• [Task description] From the records that follow, return exactly the lines beginning at the one that contains "HC F33Y beside" and ending at the one that contains "HC Y53P with target K32, C47 and S49.", pictures left out.

• [Input material]
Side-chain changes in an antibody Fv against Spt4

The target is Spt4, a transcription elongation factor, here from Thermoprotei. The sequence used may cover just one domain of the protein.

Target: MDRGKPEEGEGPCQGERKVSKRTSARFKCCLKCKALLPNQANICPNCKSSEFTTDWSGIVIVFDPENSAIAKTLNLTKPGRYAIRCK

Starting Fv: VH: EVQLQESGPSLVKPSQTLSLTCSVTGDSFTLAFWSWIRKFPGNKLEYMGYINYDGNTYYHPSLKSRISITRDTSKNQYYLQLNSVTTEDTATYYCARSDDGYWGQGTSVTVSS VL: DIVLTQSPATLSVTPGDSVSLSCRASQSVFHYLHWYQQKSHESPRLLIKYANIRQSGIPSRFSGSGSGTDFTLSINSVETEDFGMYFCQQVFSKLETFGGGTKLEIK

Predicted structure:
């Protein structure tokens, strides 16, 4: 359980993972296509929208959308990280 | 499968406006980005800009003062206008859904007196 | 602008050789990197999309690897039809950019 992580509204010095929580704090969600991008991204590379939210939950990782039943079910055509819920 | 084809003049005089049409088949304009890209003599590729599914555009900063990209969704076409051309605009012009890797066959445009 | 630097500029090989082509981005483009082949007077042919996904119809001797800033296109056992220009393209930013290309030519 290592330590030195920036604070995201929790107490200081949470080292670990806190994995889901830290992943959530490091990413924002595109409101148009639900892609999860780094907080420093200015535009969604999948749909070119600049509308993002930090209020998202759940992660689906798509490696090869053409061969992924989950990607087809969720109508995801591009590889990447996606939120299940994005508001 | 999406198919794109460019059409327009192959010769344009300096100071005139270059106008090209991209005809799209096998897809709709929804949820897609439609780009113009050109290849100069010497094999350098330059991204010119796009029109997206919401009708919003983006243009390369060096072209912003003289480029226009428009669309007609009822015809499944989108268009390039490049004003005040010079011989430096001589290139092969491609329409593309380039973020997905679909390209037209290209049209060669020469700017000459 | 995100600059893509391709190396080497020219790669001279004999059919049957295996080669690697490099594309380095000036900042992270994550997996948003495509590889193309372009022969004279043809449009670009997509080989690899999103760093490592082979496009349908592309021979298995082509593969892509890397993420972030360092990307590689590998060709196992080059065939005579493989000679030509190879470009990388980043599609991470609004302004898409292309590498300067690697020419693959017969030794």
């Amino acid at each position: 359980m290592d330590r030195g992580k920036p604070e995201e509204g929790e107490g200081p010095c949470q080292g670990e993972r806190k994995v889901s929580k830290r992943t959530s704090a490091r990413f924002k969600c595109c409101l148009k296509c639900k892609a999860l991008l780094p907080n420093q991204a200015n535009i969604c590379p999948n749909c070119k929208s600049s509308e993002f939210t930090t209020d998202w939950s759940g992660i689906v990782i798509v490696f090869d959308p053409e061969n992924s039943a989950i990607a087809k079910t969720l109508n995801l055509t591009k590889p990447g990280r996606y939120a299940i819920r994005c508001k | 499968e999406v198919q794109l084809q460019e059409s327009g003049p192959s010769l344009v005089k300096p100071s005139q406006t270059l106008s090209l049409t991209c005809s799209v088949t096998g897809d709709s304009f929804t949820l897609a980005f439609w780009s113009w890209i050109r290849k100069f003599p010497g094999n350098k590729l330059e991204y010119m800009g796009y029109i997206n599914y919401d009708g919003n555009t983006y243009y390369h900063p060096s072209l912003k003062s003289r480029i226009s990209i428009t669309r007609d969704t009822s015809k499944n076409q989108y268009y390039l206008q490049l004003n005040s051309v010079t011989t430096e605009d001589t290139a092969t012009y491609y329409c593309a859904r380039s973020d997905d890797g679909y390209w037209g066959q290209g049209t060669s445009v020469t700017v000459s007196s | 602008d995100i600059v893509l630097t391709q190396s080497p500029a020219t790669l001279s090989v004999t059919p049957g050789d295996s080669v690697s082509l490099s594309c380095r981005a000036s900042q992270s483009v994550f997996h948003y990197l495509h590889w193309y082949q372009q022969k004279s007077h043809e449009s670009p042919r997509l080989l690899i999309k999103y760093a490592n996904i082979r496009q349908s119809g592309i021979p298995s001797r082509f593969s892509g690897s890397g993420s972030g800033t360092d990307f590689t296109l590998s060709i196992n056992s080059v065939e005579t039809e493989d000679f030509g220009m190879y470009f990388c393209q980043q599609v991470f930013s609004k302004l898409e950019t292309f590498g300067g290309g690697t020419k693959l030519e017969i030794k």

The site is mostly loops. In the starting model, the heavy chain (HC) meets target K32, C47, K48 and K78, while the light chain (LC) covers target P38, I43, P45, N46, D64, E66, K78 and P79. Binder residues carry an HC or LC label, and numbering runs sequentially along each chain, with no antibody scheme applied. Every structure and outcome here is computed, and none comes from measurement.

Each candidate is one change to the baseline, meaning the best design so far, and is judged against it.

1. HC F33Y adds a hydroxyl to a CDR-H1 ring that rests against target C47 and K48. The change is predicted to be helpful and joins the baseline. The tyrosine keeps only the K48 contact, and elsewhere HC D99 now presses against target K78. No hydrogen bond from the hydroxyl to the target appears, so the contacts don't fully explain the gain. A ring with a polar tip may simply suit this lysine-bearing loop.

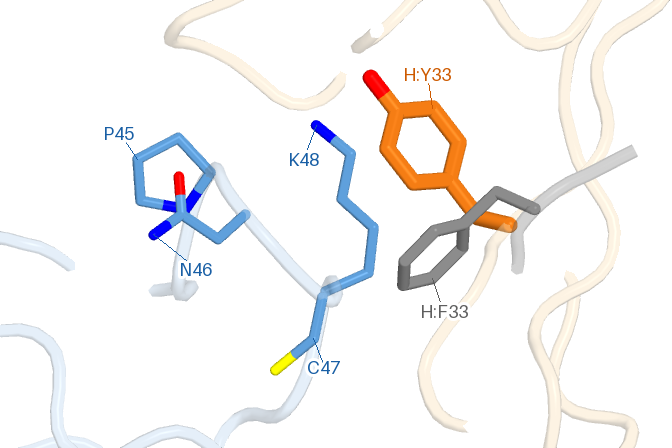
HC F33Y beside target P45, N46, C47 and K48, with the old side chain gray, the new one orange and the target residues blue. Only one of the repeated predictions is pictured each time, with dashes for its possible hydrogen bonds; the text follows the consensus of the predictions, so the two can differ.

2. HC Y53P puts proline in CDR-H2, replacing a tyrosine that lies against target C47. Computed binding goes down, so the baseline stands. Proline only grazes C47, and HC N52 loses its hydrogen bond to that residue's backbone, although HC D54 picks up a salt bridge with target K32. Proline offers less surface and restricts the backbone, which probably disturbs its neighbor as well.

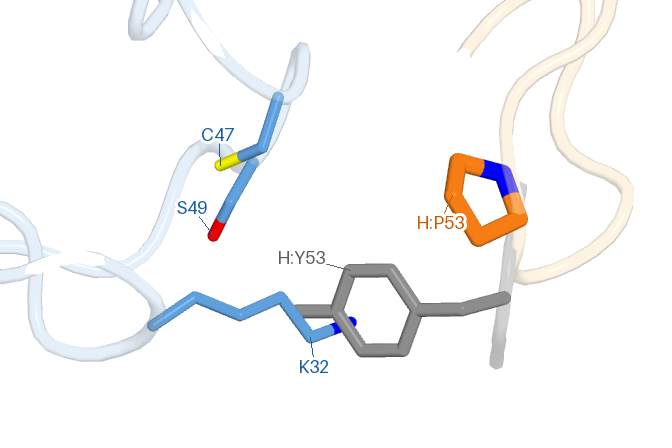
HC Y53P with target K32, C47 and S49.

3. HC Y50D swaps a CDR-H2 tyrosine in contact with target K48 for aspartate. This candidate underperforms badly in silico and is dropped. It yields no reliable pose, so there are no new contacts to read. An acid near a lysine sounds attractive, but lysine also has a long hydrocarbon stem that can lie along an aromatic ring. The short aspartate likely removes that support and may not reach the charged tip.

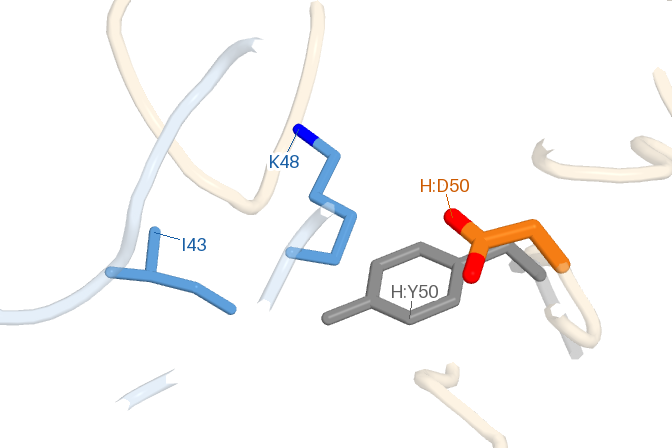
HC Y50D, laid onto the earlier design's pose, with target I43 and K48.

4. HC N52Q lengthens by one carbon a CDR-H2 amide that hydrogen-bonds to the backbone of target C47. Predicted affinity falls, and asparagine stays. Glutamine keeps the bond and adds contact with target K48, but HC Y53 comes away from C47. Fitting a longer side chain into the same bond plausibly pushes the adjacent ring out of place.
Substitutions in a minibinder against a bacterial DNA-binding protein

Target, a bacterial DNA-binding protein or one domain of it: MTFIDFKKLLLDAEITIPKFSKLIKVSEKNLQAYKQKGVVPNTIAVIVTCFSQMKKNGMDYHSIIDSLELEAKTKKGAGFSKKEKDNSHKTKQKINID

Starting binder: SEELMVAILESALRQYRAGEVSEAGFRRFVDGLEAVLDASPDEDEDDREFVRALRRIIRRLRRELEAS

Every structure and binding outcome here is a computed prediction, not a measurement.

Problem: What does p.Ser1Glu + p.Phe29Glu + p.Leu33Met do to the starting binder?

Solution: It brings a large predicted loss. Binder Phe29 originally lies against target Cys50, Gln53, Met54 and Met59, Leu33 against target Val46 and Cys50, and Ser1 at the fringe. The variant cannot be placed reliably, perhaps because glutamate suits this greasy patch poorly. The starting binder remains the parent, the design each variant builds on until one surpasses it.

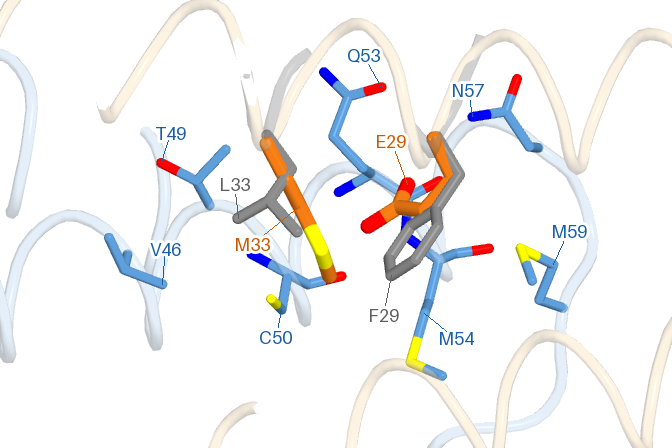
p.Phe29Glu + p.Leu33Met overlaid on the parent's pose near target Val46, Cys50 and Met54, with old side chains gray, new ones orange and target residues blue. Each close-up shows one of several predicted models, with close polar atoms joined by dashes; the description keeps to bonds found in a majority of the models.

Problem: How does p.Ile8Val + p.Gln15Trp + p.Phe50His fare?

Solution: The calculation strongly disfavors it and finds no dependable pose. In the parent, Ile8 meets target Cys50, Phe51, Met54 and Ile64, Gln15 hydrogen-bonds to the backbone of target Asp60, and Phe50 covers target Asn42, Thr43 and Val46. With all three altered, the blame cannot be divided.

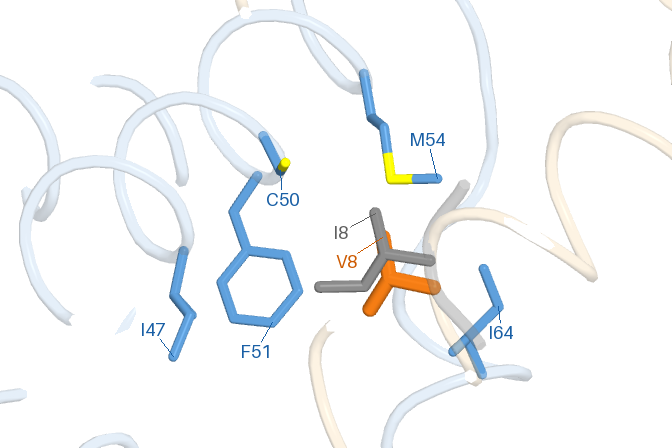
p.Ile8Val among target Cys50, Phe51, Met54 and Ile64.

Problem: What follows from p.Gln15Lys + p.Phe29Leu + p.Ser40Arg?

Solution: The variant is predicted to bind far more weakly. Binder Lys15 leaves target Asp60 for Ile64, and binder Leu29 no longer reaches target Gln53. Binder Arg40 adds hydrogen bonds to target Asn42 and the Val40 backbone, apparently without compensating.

• [Written answer]
HC F33Y beside target P45, N46, C47 and K48, with the old side chain gray, the new one orange and the target residues blue. Only one of the repeated predictions is pictured each time, with dashes for its possible hydrogen bonds; the text follows the consensus of the predictions, so the two can differ.

2. HC Y53P puts proline in CDR-H2, replacing a tyrosine that lies against target C47. Computed binding goes down, so the baseline stands. Proline only grazes C47, and HC N52 loses its hydrogen bond to that residue's backbone, although HC D54 picks up a salt bridge with target K32. Proline offers less surface and restricts the backbone, which probably disturbs its neighbor as well.

HC Y53P with target K32, C47 and S49.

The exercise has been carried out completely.